For the many impoverished students struggling to get by on maintenance loans that are simply not high enough to cover their basic living costs, and the many junior academic staff working on zero-hours contracts, this new annual reporting will do nothing to improve the perception of higher education establishments being run by unaccountable mandarins giving themselves “excessive and arbitrary rises”.
It appears that while the proportion of staff earning more than £100,000 a year has fallen at 48 institutions, pay awards are still shockingly high even within institutions. Thirteen institutions each have more than 100 staff on incomes of more than £100,000 per year. University College, London, leads the pack with 354 staff members receiving this level of remuneration, followed by Cambridge (314), Imperial (305), King’s College, London (222), Oxford University (185), LSE (164), Warwick University (152), Nottingham University (143) and Manchester (135).
The Augar Review could have included vice-chancellor pay as part its review of higher education finance by imposing regulations to prevent a football-esque “transfer” market, as encouraged by the likes of Oxford’s vice-chancellor, Louise Richardson. Instead the focus is on “teaching” and “outcomes”, with average university vice-chancellor pay now above £250,000 for the first time, according to The Telegraph.
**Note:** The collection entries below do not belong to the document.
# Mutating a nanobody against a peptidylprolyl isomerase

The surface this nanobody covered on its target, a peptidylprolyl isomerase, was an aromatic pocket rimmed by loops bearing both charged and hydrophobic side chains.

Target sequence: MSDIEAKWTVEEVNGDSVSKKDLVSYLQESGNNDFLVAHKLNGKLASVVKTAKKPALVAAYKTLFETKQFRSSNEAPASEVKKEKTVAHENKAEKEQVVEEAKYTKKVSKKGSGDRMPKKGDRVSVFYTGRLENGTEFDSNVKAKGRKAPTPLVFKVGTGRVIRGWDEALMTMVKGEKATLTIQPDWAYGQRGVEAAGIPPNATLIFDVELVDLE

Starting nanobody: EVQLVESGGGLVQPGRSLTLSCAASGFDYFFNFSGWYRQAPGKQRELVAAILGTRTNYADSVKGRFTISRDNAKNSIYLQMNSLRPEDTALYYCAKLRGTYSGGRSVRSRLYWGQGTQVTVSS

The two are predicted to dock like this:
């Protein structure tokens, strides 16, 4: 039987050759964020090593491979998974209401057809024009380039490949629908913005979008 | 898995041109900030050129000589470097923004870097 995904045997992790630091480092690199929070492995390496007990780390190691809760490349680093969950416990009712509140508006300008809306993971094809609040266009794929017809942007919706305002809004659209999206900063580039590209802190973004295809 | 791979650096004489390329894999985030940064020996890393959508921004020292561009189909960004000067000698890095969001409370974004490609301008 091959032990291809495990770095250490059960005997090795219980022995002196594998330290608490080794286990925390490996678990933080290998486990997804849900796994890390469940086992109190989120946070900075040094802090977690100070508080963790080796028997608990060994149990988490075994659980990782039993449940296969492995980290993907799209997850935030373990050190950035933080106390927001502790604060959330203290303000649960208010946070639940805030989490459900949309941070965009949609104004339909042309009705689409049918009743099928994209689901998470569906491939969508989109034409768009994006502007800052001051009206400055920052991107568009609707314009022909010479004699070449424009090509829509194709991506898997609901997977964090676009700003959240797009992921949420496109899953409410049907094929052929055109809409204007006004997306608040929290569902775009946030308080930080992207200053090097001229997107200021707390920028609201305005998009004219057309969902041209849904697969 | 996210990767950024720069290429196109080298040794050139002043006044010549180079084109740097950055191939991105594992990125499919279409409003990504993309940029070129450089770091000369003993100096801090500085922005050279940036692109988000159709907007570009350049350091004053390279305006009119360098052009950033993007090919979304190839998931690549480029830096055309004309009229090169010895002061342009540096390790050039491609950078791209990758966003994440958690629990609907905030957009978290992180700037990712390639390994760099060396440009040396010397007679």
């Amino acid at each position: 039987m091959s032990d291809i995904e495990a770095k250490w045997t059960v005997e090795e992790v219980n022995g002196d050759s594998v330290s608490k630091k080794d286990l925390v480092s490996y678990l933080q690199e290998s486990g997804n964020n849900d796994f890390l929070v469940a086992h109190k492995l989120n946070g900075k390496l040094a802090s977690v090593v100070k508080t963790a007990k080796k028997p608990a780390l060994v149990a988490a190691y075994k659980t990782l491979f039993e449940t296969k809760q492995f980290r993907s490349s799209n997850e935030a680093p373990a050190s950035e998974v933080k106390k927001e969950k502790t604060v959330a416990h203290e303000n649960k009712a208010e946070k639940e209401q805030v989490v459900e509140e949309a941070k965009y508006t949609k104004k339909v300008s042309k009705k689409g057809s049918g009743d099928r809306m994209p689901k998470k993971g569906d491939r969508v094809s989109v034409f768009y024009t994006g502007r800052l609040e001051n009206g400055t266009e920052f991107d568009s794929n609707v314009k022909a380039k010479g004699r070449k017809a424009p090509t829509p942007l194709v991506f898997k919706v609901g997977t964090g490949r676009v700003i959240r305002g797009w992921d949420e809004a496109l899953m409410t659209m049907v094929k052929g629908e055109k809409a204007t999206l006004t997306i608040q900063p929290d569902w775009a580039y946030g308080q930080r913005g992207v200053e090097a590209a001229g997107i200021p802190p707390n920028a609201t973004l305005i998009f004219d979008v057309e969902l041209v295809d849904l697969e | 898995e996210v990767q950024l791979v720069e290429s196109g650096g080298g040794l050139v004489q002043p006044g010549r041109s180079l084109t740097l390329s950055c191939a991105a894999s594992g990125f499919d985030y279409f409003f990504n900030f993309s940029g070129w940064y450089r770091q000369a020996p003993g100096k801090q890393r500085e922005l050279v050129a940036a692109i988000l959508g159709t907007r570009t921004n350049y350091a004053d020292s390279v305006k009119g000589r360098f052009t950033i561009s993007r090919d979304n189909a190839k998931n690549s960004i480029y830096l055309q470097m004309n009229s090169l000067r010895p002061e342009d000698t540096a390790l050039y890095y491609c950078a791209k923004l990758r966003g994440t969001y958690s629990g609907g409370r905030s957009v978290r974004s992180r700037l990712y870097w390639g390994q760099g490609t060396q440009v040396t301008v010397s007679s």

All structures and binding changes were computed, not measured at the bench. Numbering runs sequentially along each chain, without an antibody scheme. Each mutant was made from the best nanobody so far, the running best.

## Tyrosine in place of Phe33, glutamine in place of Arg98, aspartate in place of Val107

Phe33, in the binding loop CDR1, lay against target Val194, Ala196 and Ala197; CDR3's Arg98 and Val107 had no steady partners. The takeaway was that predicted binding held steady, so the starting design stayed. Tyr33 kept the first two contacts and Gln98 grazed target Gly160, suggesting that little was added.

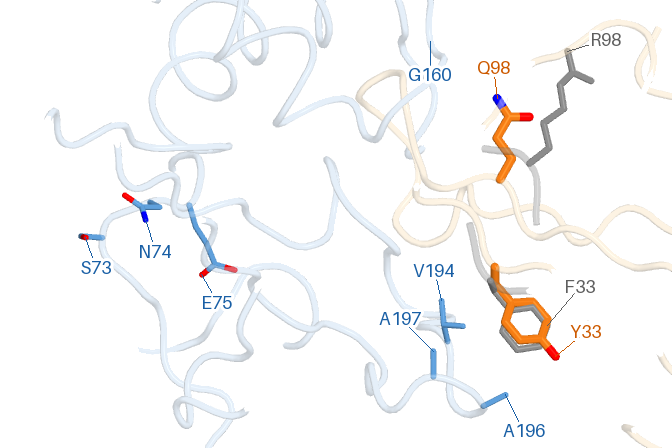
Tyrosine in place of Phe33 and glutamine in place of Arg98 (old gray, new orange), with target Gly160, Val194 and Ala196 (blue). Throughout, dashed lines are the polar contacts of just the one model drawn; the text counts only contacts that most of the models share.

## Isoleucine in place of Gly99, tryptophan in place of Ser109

Where does that leave students?
Students, on the other hand, are facing unprecedented levels of university debt, interest rates that are four times higher than the bank base rate, and 30 years of repaying 9% of salary if earning over the current annual income threshold of £25,000 per year – all for, in many cases, less than eight hours of lecture contact time a week.
Unless parents, students, policy-makers, junior academics, and unions come together to criticise these bloated pay packets, it seems the heavy criticism this year’s reporting has unleashed will continue to fall on deaf ears.